--- Data for analysis ---

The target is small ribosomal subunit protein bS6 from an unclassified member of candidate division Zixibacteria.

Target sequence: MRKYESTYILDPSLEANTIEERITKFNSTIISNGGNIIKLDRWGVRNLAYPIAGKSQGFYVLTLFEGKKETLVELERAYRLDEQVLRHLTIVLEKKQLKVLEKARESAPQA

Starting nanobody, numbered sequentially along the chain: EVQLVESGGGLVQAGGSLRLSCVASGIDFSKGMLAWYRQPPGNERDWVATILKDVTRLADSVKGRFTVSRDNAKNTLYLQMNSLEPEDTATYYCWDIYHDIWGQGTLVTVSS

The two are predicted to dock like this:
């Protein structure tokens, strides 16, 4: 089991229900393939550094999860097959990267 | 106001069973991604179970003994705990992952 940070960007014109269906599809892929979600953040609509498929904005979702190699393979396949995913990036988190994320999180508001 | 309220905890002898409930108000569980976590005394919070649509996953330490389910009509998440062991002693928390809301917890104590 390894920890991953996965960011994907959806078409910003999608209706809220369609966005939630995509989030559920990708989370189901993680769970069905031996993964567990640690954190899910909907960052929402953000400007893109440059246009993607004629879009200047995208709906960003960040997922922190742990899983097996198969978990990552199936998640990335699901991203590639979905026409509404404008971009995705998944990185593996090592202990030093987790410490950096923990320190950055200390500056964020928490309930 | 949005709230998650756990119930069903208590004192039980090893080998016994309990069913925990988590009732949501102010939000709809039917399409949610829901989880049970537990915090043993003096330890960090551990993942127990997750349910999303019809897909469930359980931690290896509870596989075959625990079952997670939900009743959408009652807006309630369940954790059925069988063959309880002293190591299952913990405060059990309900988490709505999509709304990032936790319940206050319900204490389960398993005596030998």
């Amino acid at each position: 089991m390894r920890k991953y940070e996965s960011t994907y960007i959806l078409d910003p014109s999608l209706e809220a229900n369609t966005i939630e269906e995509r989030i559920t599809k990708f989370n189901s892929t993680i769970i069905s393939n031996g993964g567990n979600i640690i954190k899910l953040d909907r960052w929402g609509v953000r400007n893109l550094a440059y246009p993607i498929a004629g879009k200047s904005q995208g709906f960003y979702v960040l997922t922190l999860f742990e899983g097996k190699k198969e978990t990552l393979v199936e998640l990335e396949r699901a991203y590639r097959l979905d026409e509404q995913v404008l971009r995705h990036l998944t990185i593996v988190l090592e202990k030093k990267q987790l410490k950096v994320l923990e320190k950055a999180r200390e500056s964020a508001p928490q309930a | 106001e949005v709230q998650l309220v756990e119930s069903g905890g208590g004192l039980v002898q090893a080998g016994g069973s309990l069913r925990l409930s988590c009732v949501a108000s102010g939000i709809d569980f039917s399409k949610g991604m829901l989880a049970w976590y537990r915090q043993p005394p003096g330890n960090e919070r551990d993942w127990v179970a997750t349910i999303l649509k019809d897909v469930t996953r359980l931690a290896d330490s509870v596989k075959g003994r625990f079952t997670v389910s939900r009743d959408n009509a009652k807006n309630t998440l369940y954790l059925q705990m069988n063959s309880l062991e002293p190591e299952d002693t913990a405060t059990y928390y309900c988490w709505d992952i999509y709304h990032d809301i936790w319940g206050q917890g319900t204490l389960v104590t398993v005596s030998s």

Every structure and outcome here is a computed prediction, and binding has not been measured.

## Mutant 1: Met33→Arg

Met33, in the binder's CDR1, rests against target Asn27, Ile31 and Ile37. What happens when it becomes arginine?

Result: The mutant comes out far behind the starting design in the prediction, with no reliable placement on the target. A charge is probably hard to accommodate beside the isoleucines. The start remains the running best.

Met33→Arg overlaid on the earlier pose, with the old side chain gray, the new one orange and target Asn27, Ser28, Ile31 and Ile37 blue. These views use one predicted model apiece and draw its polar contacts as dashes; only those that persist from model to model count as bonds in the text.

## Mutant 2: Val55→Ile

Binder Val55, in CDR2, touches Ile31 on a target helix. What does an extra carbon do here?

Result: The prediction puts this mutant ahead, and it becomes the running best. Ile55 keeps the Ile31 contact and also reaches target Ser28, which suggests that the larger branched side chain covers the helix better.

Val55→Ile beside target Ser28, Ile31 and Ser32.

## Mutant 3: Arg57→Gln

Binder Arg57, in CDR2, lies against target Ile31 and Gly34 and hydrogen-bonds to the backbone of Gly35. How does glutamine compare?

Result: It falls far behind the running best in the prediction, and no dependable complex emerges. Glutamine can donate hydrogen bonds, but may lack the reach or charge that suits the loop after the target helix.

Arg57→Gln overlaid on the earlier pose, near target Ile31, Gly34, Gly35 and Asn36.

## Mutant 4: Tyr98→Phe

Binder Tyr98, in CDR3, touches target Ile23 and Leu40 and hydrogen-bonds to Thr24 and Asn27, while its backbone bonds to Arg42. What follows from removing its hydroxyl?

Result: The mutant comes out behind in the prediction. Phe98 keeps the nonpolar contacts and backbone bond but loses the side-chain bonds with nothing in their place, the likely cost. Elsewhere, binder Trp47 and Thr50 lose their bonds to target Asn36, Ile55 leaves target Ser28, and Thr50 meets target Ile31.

---

Instructions to follow:
Which lines of the material contain the string "touches"? List each of them.

Result for this exercise:
Binder Val55, in CDR2, touches Ile31 on a target helix. What does an extra carbon do here?
Binder Tyr98, in CDR3, touches target Ile23 and Leu40 and hydrogen-bonds to Thr24 and Asn27, while its backbone bonds to Arg42. What follows from removing its hydroxyl?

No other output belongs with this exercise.